あなたが妊娠できない理由は、1つとは限りません。もし一つだけの理由で、あなたが妊娠できないのなら、不妊の解決はそんなに難しくないかもしれません。
ところが複数ある原因が、複雑に絡み合いながら、長年相乗作用で妊娠しにくいからだを作っているとすればどうでしょうか?
そうしたタイプの不妊は、鍼灸治療のような全体治療でしか効果が出にくい可能性があります。
【複数の原因がある不妊】
当院の来院患者さまを診ていても、複数の小さな原因が積み重なることで、妊娠しにくいからだになっている例は多く診られます。

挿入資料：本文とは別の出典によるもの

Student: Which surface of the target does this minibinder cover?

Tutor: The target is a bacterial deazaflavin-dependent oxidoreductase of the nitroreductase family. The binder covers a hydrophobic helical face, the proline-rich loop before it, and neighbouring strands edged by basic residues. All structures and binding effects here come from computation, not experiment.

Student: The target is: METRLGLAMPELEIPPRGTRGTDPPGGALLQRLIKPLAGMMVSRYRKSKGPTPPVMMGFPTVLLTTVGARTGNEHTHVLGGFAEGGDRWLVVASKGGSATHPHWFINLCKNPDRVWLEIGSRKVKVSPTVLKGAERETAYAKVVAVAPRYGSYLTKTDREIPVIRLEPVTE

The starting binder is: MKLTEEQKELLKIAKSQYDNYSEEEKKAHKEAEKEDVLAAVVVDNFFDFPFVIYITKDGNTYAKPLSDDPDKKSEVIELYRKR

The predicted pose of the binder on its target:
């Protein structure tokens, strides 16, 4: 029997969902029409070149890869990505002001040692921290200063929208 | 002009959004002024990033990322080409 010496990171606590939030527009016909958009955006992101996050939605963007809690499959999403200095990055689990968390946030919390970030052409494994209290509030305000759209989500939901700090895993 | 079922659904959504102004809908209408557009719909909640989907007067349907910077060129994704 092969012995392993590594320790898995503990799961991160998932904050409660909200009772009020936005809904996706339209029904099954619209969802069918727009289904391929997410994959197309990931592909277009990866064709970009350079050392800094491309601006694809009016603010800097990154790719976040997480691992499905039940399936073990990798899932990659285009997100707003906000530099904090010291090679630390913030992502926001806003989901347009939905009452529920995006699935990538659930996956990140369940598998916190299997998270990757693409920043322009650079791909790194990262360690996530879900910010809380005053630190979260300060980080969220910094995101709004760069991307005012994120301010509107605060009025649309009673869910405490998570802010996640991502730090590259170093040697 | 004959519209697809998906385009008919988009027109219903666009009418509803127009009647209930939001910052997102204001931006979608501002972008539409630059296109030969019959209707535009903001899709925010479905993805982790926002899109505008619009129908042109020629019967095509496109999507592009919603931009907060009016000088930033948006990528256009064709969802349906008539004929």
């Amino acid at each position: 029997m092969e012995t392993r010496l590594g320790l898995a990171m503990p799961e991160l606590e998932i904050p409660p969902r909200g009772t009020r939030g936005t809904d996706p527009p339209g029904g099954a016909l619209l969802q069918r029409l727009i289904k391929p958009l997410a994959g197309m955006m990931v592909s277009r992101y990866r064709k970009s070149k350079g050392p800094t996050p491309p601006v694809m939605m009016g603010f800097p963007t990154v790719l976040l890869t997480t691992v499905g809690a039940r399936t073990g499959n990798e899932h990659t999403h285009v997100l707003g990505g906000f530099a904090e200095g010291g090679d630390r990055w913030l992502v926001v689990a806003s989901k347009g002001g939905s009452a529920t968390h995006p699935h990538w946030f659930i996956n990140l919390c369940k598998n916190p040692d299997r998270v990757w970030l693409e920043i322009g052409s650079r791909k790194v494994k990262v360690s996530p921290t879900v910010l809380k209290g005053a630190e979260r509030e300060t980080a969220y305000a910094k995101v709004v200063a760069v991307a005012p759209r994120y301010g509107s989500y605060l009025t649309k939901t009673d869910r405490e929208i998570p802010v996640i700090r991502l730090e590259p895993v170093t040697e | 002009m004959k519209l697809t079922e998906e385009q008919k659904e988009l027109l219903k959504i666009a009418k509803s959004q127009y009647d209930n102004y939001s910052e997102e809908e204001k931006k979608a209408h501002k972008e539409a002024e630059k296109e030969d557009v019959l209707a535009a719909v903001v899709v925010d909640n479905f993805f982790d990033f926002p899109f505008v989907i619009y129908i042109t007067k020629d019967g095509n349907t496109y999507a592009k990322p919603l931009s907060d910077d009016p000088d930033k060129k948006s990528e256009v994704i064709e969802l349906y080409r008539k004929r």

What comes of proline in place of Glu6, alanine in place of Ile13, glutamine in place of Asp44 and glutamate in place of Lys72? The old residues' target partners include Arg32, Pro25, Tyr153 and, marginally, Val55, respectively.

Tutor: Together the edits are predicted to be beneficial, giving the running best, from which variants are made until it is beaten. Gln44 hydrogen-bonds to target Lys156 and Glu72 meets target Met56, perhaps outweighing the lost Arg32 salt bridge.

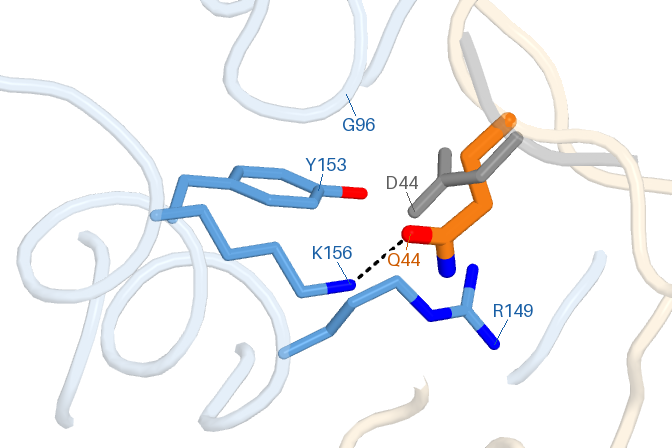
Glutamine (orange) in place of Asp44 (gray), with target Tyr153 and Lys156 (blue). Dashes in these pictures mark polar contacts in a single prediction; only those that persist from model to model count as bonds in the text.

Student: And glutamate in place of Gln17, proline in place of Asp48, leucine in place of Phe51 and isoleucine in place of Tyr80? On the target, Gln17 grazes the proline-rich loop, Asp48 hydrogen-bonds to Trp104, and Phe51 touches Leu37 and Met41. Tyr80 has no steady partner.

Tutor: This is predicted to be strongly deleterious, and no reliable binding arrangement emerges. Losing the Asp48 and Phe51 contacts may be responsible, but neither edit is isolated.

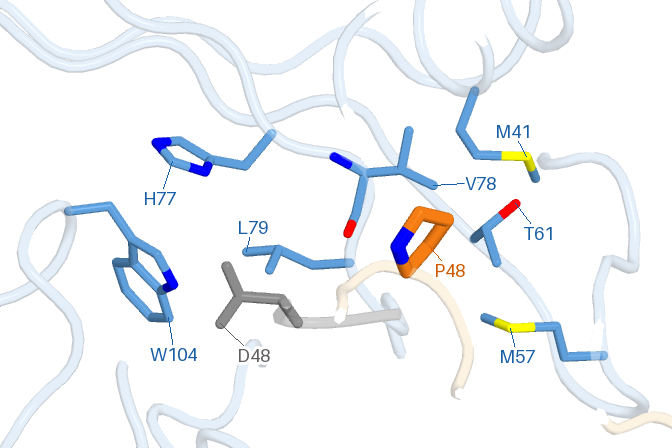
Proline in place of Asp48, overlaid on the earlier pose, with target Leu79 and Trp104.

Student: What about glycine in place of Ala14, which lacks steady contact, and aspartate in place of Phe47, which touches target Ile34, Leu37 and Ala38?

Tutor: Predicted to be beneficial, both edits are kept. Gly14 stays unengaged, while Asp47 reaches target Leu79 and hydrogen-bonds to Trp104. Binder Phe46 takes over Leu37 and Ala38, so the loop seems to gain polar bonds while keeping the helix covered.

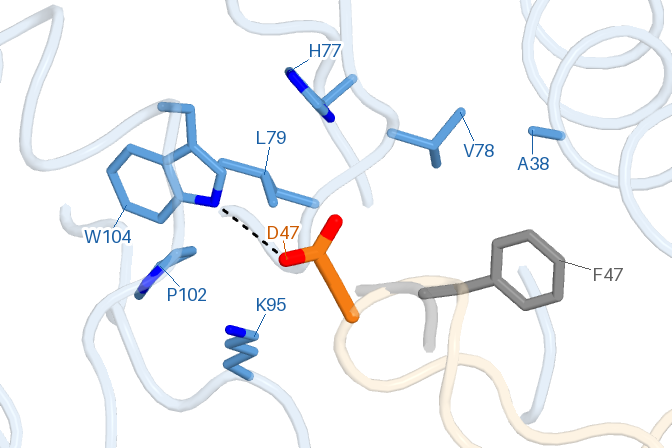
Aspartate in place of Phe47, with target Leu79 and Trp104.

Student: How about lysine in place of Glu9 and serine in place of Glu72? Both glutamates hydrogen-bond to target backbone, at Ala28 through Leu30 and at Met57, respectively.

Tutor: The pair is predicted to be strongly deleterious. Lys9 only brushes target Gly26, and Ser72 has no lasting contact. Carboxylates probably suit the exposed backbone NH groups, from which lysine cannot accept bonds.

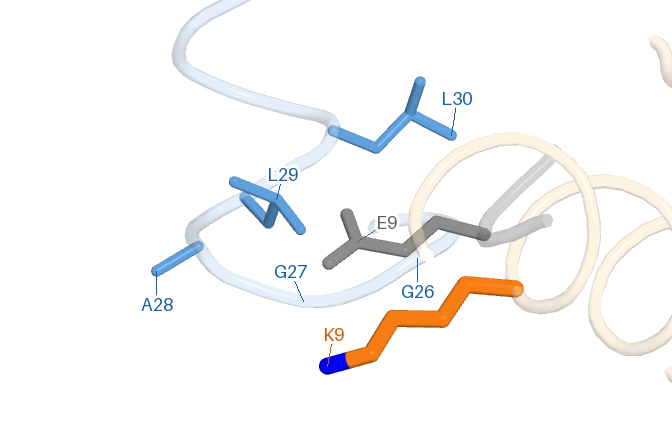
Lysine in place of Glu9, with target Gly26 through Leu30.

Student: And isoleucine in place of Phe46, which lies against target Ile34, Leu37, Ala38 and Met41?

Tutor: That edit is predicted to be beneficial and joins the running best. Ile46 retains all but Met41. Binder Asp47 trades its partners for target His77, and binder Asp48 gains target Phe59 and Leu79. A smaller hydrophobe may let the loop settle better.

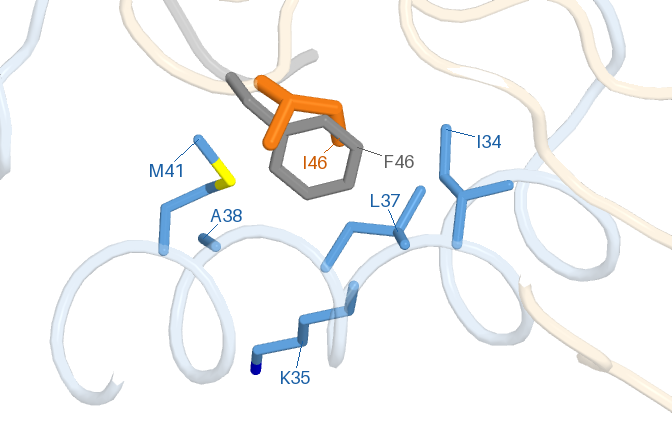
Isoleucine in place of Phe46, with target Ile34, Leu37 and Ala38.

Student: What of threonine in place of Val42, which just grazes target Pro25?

例えば、多嚢胞性卵巣(PCO)ではあるけれど、生理不順というほどではない方や、不定期ではあるけれど排卵や生理は起こっている方は、理論的には妊娠が可能ですが、実際には妊娠しにくい場合が多く見られます。
もし、こうした多嚢胞性卵巣をお持ちの方と、乏精子症やED気味の男性がカップルであれば、どうしても妊娠する確率は低くなります。
逆に、タイミングを全く苦ともしない元気な男性とカップルなら、その御夫婦は妊娠に関しては、あまり苦労しない可能性もあります。
複数の小さな原因は、大きなプラス要素により、消えていしまうこともあるということです。
不妊治療にとって、タイミングを複数回取れる男性の存在は、大きなプラス要因なのです。
例外もありますが、タイミングを複数回取れる男性は、精子の質も高い傾向があります。
【一人に複数の病名が付く場合もあります】
病名が付いたからといって、必ずしも重症なわけではありませんが、不妊の原因になる病名が、複数あるという状況は、やはり良い状況ではありません。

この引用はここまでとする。